ABOUT THIS TASK:
In the records below, some lines contain the word "pose". Copy each of them.

GIVEN RECORDS:
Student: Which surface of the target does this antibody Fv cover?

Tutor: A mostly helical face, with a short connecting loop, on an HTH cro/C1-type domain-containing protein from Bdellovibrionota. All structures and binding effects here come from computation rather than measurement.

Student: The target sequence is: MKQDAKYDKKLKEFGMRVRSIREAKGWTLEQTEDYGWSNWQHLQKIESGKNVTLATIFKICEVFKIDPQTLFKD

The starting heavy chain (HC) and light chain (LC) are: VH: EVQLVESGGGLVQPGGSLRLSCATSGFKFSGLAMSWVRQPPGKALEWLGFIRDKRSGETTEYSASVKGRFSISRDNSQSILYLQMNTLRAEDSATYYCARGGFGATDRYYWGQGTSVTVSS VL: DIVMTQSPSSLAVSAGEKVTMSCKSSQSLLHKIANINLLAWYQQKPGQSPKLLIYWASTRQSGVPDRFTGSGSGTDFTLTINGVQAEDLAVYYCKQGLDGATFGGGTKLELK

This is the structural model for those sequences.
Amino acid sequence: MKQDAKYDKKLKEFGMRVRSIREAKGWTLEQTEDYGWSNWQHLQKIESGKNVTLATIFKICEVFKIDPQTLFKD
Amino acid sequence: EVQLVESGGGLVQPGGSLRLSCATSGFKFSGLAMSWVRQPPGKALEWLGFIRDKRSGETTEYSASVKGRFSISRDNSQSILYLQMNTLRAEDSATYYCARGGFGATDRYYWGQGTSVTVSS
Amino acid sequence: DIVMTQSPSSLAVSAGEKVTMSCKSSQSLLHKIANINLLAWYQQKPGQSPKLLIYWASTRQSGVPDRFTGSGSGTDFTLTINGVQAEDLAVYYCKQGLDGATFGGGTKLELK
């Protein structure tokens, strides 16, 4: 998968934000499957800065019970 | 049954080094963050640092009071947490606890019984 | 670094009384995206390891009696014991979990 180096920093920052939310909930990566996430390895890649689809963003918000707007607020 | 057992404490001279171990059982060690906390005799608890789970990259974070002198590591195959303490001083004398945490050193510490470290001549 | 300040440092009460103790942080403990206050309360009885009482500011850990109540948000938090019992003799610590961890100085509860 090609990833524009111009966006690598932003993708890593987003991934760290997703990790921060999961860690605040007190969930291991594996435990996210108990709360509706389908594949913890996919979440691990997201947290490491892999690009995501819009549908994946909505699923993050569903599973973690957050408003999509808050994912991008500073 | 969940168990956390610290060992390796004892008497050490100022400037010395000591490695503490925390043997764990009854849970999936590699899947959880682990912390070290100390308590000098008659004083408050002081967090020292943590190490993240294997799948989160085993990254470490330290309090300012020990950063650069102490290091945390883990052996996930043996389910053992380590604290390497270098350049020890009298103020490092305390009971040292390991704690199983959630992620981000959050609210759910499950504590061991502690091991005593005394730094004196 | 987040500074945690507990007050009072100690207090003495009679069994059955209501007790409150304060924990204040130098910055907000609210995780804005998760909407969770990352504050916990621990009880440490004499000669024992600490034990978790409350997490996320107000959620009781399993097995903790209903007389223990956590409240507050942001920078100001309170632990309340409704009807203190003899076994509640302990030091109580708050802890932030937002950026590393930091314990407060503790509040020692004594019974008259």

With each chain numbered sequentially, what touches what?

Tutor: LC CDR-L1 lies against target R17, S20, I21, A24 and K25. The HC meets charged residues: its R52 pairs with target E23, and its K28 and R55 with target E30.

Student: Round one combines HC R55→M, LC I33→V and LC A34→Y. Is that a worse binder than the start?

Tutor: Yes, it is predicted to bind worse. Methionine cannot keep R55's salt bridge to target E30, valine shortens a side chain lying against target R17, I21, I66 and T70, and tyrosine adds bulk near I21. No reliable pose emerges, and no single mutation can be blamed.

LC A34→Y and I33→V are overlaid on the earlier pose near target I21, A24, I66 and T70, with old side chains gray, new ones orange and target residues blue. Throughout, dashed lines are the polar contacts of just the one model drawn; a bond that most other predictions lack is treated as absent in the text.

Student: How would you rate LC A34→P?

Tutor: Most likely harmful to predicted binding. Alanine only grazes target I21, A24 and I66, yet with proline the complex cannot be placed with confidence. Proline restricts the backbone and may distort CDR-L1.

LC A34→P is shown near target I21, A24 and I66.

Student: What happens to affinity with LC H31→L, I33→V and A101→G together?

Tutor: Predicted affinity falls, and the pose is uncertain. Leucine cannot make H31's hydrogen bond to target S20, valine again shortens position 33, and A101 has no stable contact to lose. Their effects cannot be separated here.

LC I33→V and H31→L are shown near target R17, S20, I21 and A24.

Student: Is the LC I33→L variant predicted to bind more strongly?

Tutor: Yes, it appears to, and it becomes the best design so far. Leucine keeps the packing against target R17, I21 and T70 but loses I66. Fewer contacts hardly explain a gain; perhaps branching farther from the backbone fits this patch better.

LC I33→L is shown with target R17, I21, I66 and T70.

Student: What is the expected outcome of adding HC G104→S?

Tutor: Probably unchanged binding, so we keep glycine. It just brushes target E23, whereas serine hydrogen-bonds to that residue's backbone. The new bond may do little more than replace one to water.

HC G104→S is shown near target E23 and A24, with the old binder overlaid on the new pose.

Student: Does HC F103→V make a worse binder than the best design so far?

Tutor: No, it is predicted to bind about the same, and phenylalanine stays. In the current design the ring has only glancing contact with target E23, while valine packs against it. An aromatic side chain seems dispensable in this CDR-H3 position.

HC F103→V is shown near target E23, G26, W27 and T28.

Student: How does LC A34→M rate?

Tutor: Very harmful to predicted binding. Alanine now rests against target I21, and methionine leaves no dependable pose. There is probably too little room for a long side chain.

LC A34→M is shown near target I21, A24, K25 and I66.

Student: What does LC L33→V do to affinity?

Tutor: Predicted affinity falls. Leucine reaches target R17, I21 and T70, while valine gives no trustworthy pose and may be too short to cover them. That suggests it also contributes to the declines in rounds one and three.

TASK SOLUTION:
Tutor: Yes, it is predicted to bind worse. Methionine cannot keep R55's salt bridge to target E30, valine shortens a side chain lying against target R17, I21, I66 and T70, and tyrosine adds bulk near I21. No reliable pose emerges, and no single mutation can be blamed.
LC A34→Y and I33→V are overlaid on the earlier pose near target I21, A24, I66 and T70, with old side chains gray, new ones orange and target residues blue. Throughout, dashed lines are the polar contacts of just the one model drawn; a bond that most other predictions lack is treated as absent in the text.
Tutor: Predicted affinity falls, and the pose is uncertain. Leucine cannot make H31's hydrogen bond to target S20, valine again shortens position 33, and A101 has no stable contact to lose. Their effects cannot be separated here.
HC G104→S is shown near target E23 and A24, with the old binder overlaid on the new pose.
Tutor: Very harmful to predicted binding. Alanine now rests against target I21, and methionine leaves no dependable pose. There is probably too little room for a long side chain.
Tutor: Predicted affinity falls. Leucine reaches target R17, I21 and T70, while valine gives no trustworthy pose and may be too short to cover them. That suggests it also contributes to the declines in rounds one and three.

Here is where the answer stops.